与此同时,陈独秀在狱中,认真研读了孙中山的三民主义和国民党的党义和相关法律,准备于法庭上从容应对。
1933年3月底,法院以“危害民国罪”正式对陈独秀提起了公诉。起诉书上说:
中国共产党首领陈独秀等,上年十月间被上海公安局捕获,解送南京军政部军法司。嗣称由司法行政部交江苏高等法院审理,经检察官监察结果,提起公文摘比照录起诉书原文如左:
……被告陈独秀,系安徽怀宁人。初在日本东京大学读书。查被告为中国共产党左派反对派中央党务委员首席(以下简称反对派),是为一党之主脑。其个人行动及发表之反动文件,应负责任,固无论矣,即以中央反对派名义刊行之反动传单宣言书,及其指挥之行动,亦应由其完全负责。……
一面借口外交,竭力宣传共产主义,一面对于国民党政府冷嘲热讽,肆意攻击,综其要旨,则谓国民党政府威信扫地,不能领导群众,应由其领导农工及无产阶级等,以武装暴动,组织农工军,设立苏维埃政权,推翻国民政府,由无产阶级专政。

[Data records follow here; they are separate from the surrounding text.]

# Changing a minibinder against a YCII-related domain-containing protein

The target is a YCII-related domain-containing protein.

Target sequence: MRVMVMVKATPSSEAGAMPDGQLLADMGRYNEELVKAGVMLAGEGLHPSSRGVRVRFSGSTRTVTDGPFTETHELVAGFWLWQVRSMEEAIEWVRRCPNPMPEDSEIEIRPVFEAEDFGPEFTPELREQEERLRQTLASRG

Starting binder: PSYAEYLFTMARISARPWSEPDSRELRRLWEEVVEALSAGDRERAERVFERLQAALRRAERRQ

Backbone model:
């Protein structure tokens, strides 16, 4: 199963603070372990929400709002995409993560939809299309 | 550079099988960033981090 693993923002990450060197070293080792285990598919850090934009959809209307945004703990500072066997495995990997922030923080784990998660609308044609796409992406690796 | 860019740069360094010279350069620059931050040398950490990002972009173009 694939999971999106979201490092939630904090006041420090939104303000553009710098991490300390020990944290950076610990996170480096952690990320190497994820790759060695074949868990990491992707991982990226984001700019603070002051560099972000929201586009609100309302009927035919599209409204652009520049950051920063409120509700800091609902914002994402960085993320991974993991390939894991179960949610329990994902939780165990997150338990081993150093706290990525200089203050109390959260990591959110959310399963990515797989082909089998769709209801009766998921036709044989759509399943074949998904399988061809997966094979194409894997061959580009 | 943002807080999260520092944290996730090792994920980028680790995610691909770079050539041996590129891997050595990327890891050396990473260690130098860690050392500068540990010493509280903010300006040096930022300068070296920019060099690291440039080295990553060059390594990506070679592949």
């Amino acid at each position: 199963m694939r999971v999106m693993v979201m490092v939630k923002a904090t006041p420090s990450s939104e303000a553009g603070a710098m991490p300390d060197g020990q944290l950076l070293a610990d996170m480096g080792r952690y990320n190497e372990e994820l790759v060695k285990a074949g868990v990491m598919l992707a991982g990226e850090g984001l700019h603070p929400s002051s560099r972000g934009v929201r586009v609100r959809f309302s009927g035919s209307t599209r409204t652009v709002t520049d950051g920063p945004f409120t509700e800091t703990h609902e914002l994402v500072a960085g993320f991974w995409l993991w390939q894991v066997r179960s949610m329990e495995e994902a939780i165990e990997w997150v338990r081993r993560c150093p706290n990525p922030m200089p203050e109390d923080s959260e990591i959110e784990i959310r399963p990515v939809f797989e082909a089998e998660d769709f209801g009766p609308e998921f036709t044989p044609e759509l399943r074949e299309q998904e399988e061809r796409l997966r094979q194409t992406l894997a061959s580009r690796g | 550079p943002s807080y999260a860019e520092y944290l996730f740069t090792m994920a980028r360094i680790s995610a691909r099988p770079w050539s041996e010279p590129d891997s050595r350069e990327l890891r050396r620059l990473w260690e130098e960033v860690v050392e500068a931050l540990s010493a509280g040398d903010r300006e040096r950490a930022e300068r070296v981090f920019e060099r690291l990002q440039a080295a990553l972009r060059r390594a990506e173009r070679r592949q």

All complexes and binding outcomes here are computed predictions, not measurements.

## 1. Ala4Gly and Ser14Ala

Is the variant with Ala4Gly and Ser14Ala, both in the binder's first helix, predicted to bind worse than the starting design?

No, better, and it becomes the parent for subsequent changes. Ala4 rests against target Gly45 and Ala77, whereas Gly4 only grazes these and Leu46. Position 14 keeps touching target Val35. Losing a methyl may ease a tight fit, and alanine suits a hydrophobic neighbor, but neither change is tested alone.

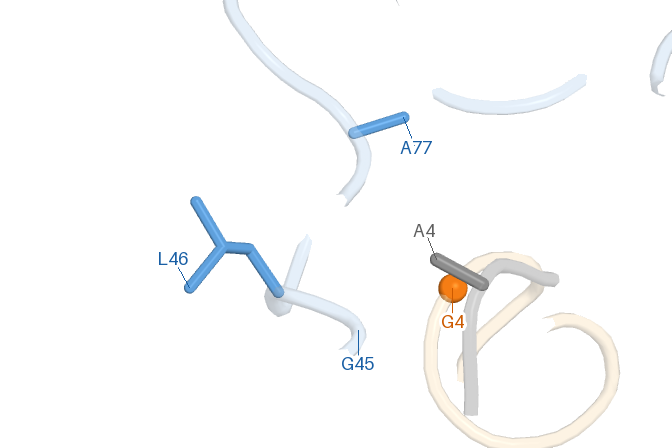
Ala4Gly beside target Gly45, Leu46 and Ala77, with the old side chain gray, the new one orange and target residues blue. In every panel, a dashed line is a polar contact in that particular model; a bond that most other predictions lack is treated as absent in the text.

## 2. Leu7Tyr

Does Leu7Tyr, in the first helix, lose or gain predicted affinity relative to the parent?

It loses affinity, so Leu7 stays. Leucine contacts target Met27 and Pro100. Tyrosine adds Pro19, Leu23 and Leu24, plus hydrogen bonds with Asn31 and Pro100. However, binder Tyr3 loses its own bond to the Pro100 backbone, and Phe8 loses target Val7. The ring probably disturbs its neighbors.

并欲打倒资本家,没收土地,分配贫农。其言词背谬,显欲破坏中国经济组织,政治组织……竟目三民主义为反动主义,并主张第三次革命,坚决扫荡国民党政府,以革命民众政权,代替国民党政权,其意在危害民国,已昭然若揭。惟查共产党进行之程序,原有组织团体,宣传主义,武装暴动,设立苏维埃政权等各阶段。查核被告所为,仅只共产主义之宣传,尚未达到暴动程序。然危害民国为目的,集会组织团体,并以文字为叛国宣传,则证凭确实,自应令其负责。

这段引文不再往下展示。